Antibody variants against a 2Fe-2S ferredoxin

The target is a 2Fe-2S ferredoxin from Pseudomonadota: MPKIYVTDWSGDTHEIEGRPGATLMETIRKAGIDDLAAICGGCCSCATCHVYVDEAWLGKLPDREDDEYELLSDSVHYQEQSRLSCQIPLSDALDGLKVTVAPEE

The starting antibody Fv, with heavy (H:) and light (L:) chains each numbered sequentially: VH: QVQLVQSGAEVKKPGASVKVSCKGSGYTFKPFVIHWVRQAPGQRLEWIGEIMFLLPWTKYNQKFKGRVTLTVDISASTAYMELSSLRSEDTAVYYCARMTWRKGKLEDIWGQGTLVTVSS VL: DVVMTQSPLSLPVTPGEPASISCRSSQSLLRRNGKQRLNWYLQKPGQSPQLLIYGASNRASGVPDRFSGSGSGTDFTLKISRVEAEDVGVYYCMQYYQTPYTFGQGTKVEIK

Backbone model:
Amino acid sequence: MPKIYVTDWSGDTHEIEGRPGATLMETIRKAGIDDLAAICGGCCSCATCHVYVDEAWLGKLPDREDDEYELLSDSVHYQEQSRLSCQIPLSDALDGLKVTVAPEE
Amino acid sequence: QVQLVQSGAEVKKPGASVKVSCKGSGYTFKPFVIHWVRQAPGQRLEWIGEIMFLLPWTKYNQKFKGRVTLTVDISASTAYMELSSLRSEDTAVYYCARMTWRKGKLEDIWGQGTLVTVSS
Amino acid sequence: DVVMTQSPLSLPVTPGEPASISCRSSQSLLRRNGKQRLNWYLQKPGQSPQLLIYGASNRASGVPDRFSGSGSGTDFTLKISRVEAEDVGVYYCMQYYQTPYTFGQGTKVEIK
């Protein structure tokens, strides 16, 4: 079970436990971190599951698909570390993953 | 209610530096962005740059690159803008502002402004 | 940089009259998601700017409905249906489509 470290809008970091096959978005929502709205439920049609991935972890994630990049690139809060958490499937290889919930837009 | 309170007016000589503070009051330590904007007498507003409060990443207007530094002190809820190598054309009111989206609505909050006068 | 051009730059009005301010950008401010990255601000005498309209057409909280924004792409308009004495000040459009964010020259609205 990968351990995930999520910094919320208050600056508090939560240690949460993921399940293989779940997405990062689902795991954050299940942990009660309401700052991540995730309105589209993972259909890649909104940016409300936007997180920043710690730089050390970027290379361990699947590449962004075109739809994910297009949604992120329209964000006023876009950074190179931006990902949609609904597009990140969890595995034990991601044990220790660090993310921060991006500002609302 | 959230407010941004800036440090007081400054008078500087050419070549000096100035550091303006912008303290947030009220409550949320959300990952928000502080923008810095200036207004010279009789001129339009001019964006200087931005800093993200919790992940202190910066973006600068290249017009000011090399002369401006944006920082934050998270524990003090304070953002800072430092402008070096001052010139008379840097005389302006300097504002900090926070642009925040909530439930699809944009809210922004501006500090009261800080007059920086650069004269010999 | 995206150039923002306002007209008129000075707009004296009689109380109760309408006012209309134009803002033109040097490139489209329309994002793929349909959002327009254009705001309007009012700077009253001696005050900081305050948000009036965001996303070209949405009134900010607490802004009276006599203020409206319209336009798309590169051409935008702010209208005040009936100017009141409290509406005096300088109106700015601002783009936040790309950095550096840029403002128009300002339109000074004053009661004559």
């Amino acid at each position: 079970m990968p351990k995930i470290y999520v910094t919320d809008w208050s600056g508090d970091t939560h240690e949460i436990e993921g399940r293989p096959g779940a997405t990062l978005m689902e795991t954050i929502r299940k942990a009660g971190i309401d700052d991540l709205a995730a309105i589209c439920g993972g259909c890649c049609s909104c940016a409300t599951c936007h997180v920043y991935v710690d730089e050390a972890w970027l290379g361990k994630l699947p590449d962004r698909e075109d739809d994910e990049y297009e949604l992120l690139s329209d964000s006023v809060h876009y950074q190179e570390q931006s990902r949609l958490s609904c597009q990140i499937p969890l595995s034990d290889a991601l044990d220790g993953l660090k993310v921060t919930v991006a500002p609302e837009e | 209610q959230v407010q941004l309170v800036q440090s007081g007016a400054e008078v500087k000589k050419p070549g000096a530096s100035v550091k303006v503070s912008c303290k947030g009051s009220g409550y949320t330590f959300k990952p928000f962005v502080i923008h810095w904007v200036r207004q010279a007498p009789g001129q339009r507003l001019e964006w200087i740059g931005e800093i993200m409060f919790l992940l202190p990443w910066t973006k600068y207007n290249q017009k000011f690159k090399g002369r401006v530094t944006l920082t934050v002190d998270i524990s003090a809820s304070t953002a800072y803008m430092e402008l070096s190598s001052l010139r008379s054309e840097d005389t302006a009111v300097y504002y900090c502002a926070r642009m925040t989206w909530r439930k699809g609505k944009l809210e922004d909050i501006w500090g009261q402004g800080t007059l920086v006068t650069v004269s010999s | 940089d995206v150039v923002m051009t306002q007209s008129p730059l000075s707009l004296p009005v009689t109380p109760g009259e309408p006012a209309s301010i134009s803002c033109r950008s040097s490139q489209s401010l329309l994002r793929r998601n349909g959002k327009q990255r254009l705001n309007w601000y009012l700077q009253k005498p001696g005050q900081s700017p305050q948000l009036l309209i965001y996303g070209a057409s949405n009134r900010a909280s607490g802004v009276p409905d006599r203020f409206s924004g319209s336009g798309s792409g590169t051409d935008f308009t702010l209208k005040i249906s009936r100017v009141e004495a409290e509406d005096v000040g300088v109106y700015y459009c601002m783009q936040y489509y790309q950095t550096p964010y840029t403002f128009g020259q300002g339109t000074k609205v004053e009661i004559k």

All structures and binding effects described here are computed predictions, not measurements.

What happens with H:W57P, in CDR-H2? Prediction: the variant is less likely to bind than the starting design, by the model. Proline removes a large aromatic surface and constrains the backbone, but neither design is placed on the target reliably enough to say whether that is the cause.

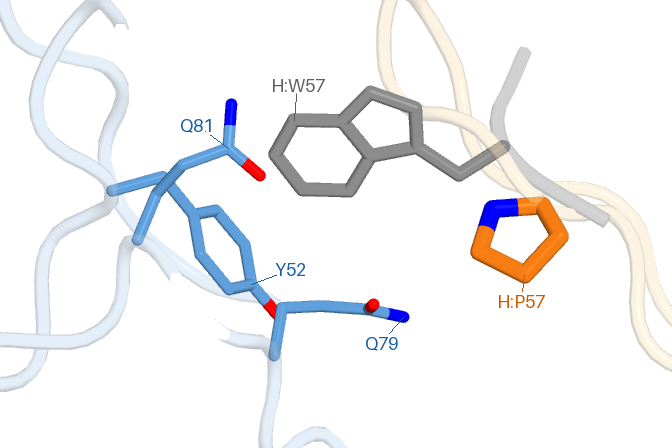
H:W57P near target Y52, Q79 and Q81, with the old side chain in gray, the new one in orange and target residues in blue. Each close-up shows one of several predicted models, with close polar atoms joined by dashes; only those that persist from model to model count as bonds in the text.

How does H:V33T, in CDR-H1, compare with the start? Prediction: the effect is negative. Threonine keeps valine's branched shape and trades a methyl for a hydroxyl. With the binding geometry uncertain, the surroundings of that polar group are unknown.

EXERCISE PROMPT => If a line in the entries above holds "target", include it in the count; report nothing but the resulting number.

EXERCISE RESULT => 3